-- Task directions --
Look through the entries below and return all lines including the word "PYRD".

----------------

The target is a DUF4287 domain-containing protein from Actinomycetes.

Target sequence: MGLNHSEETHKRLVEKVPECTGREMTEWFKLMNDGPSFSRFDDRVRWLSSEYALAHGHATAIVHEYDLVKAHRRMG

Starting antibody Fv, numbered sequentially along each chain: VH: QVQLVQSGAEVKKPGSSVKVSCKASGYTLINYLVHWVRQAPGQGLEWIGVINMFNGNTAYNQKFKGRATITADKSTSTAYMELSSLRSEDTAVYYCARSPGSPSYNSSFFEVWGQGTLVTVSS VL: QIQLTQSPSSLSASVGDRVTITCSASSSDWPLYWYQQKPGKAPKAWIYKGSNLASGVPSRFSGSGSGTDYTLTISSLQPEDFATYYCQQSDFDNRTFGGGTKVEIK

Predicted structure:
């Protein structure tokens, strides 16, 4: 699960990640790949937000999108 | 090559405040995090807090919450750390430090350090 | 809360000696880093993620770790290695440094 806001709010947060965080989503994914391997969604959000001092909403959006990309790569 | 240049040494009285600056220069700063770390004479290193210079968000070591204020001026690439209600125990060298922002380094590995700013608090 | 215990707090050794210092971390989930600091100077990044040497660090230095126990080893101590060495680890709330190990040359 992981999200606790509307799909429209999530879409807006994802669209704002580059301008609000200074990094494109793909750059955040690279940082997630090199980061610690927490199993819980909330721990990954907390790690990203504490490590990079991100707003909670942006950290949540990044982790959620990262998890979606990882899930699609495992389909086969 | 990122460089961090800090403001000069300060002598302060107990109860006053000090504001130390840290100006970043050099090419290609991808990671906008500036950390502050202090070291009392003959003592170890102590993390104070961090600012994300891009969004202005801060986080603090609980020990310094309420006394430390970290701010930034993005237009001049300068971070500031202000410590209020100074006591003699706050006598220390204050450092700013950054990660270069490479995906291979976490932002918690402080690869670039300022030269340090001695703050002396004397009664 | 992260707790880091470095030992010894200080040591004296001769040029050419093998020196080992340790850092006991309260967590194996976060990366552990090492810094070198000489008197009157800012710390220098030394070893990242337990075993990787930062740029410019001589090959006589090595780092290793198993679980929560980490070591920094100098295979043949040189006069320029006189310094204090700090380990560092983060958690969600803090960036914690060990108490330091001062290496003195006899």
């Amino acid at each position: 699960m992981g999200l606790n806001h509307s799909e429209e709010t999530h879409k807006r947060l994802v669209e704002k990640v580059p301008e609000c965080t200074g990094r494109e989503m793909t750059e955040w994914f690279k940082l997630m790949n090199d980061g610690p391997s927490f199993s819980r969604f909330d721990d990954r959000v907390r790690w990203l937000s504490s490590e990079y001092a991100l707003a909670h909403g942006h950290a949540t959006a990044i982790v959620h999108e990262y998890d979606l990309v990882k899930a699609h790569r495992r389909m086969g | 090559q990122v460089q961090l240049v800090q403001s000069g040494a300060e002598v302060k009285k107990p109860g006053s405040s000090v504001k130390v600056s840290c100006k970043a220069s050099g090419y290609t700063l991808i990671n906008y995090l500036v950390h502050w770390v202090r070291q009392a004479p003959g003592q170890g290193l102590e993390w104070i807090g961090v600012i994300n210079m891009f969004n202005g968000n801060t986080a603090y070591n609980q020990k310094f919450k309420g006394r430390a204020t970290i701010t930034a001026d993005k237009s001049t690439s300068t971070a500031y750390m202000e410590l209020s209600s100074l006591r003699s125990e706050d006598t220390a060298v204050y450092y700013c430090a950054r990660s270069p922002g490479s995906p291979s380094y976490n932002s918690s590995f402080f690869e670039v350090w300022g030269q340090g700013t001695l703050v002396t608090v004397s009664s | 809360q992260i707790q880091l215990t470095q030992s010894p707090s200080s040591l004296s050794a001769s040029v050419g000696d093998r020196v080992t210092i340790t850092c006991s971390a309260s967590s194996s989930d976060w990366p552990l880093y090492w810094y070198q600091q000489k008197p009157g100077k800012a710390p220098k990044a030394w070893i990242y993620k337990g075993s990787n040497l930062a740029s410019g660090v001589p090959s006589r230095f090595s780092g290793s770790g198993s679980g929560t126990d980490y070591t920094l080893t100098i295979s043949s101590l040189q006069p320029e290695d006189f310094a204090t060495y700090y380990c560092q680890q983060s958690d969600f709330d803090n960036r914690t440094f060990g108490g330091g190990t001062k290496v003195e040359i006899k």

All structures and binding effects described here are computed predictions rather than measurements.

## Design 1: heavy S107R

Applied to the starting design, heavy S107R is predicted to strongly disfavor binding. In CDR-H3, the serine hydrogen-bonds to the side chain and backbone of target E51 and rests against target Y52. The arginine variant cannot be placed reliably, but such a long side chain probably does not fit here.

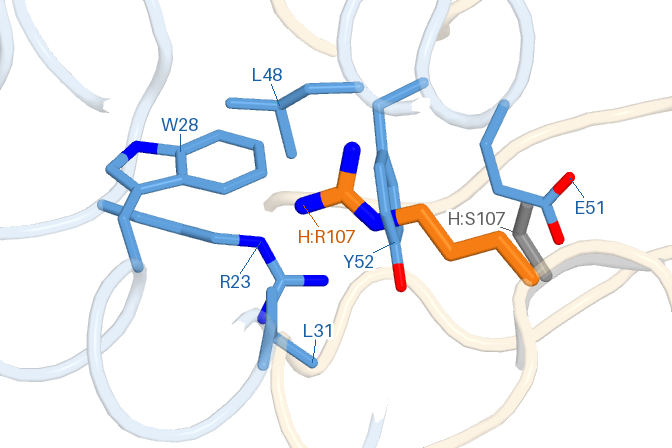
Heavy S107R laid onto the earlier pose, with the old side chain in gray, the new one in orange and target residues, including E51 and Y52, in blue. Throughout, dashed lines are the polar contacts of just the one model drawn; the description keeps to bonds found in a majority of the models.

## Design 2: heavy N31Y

----------------

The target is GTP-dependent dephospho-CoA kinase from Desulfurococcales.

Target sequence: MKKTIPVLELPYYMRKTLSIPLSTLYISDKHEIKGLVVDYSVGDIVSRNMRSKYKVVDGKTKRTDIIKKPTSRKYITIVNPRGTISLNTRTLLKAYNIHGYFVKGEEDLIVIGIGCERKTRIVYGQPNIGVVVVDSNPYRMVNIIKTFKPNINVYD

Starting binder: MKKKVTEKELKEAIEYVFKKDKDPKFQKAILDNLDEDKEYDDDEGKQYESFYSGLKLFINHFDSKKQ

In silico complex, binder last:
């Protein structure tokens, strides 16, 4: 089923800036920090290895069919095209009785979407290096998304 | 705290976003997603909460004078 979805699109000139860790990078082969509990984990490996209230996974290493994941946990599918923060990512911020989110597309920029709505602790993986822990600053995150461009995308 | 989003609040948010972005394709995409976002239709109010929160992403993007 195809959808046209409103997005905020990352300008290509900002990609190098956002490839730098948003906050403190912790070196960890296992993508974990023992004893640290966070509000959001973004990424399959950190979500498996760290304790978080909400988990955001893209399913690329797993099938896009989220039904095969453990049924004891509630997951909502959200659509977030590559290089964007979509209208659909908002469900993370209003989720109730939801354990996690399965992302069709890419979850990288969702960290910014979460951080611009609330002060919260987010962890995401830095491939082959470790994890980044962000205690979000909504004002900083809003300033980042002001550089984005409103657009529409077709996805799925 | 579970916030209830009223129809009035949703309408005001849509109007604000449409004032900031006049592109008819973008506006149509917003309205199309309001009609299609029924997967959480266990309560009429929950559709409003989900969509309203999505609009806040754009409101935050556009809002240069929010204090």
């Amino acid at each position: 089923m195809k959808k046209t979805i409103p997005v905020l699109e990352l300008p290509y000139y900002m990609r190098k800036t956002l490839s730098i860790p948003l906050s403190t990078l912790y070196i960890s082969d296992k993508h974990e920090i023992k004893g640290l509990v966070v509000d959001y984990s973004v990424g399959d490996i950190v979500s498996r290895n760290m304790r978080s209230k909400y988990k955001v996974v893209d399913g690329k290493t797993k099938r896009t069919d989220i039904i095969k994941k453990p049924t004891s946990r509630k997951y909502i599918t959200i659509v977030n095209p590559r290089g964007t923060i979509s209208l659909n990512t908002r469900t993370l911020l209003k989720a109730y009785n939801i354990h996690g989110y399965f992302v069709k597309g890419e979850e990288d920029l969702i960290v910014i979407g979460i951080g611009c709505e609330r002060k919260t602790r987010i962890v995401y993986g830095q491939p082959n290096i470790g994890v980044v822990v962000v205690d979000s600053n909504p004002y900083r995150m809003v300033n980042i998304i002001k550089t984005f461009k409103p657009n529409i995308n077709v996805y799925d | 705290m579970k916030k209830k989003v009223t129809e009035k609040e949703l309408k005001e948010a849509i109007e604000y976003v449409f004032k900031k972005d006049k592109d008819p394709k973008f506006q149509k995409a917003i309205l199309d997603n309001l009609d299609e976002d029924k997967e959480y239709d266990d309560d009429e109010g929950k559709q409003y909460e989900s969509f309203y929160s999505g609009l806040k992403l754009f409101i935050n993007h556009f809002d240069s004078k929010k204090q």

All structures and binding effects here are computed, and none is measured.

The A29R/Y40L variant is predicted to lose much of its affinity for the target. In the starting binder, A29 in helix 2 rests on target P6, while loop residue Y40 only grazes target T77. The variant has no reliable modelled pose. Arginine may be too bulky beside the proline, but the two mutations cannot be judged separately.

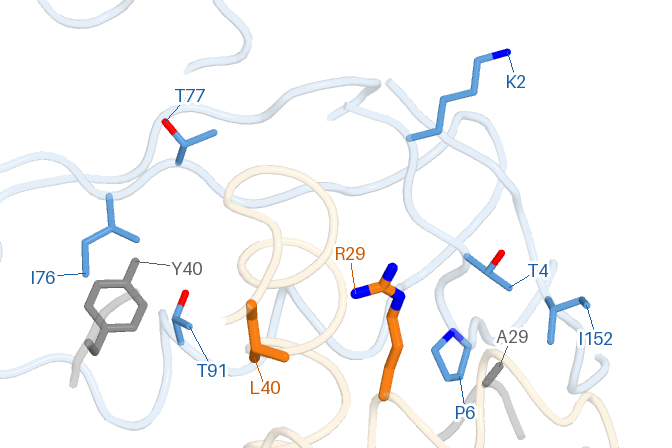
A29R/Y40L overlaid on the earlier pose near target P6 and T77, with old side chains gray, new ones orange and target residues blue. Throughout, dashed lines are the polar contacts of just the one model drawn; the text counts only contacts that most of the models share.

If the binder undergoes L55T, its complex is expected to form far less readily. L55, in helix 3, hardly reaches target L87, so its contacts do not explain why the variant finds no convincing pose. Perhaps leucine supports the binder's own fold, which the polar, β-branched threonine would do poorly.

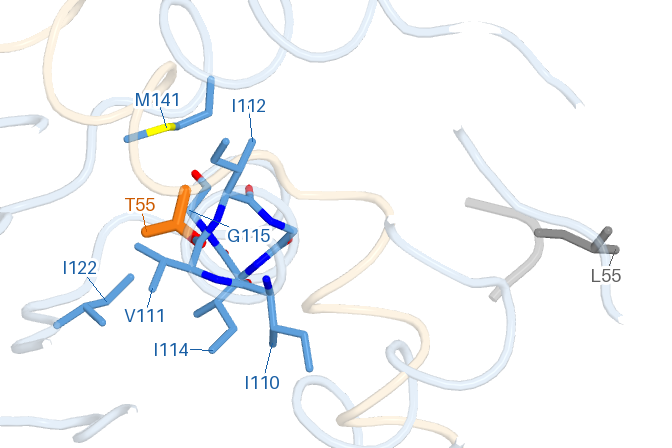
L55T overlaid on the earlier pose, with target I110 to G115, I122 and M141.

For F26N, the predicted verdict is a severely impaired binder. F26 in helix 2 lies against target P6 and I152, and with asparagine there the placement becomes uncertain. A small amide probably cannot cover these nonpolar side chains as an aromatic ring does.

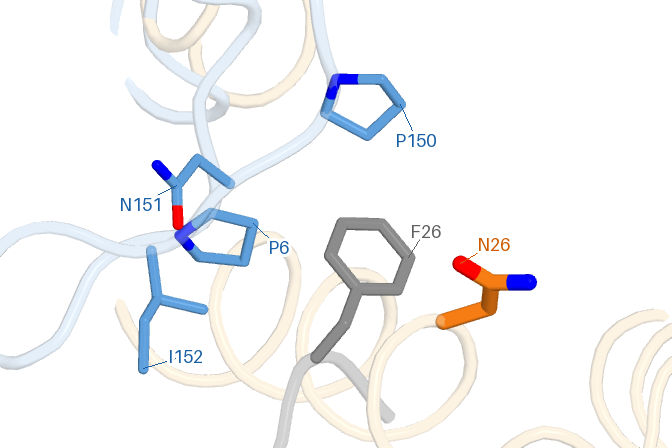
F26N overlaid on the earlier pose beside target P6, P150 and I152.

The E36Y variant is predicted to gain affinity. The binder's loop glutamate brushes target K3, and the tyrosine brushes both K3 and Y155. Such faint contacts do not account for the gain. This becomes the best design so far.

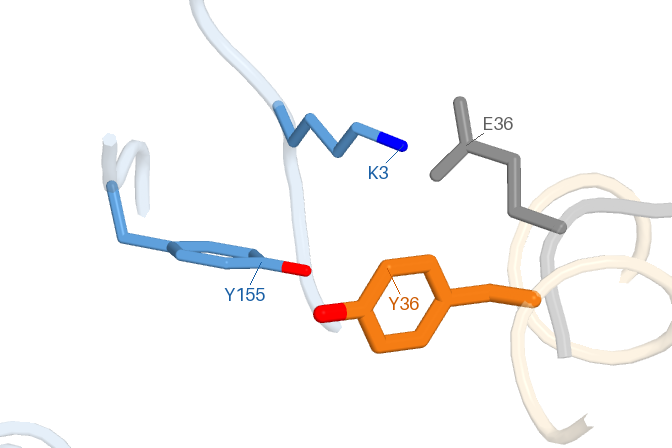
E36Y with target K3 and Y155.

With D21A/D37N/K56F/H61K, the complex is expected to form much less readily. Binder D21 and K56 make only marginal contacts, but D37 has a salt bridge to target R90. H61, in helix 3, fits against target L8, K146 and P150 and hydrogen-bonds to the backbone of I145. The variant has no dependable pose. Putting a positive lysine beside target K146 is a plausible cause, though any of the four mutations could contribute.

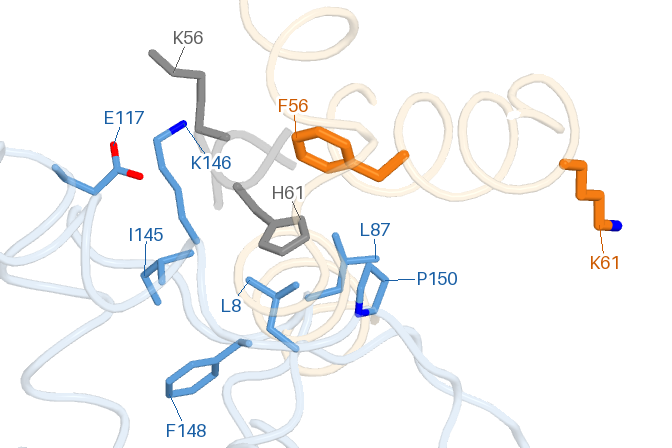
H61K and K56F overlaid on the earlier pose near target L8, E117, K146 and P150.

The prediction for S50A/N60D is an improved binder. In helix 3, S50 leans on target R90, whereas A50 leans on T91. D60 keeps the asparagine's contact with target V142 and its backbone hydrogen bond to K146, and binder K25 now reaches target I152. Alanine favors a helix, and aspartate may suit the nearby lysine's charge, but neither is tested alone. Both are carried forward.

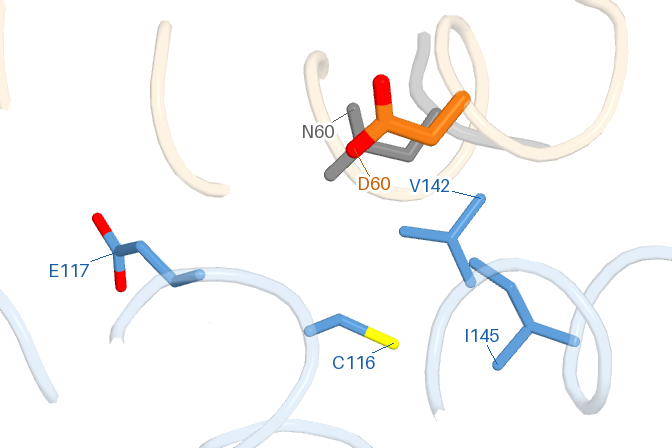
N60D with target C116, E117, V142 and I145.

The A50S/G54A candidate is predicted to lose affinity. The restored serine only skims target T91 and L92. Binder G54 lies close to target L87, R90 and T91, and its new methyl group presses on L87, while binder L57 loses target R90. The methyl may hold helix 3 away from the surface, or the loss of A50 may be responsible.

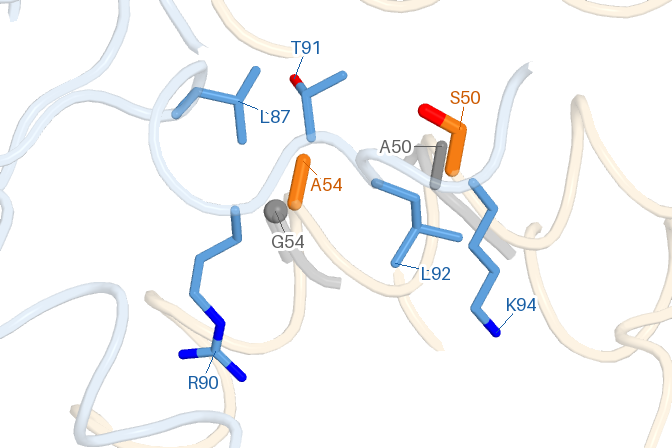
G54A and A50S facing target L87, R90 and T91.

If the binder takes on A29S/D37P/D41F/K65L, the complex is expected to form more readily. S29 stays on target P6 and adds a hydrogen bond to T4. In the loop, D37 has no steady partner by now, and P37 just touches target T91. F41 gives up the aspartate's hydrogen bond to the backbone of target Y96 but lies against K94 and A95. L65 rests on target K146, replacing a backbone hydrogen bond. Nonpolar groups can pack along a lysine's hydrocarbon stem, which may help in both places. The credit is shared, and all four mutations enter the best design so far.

----------------

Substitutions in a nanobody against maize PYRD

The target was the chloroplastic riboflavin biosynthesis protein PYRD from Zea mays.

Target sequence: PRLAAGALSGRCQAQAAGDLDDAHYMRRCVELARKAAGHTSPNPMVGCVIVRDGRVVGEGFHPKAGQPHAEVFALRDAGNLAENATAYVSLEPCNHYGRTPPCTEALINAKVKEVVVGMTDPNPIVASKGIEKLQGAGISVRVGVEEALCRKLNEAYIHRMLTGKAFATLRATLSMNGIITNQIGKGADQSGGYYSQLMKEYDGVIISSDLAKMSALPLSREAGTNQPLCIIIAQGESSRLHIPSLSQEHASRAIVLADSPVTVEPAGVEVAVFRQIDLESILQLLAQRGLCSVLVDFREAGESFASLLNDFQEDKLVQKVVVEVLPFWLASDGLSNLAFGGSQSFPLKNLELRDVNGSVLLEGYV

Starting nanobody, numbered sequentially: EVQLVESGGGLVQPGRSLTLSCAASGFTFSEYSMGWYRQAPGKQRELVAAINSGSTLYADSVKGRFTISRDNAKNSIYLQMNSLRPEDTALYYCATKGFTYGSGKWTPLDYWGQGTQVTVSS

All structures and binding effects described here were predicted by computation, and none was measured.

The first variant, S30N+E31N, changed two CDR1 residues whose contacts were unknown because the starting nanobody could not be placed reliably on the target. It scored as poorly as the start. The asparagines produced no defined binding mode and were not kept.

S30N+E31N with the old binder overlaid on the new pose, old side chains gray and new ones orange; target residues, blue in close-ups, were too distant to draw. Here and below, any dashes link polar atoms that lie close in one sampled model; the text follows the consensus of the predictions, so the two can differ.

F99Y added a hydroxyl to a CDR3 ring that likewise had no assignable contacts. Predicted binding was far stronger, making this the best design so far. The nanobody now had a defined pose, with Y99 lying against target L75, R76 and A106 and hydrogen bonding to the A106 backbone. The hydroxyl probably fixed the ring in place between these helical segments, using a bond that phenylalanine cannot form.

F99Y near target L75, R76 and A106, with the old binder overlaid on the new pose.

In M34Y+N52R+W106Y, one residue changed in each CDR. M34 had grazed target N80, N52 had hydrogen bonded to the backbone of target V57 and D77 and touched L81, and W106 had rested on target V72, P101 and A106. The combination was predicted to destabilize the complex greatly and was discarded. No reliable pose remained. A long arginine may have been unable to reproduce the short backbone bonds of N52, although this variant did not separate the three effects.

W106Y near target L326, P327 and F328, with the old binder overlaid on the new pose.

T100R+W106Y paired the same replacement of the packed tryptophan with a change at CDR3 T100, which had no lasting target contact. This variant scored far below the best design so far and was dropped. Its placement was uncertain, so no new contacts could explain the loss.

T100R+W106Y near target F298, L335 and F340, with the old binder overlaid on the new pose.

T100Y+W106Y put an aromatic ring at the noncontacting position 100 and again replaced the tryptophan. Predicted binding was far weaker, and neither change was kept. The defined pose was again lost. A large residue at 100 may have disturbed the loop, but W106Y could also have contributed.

----------------

-- Output below --
Substitutions in a nanobody against maize PYRD
The target was the chloroplastic riboflavin biosynthesis protein PYRD from Zea mays.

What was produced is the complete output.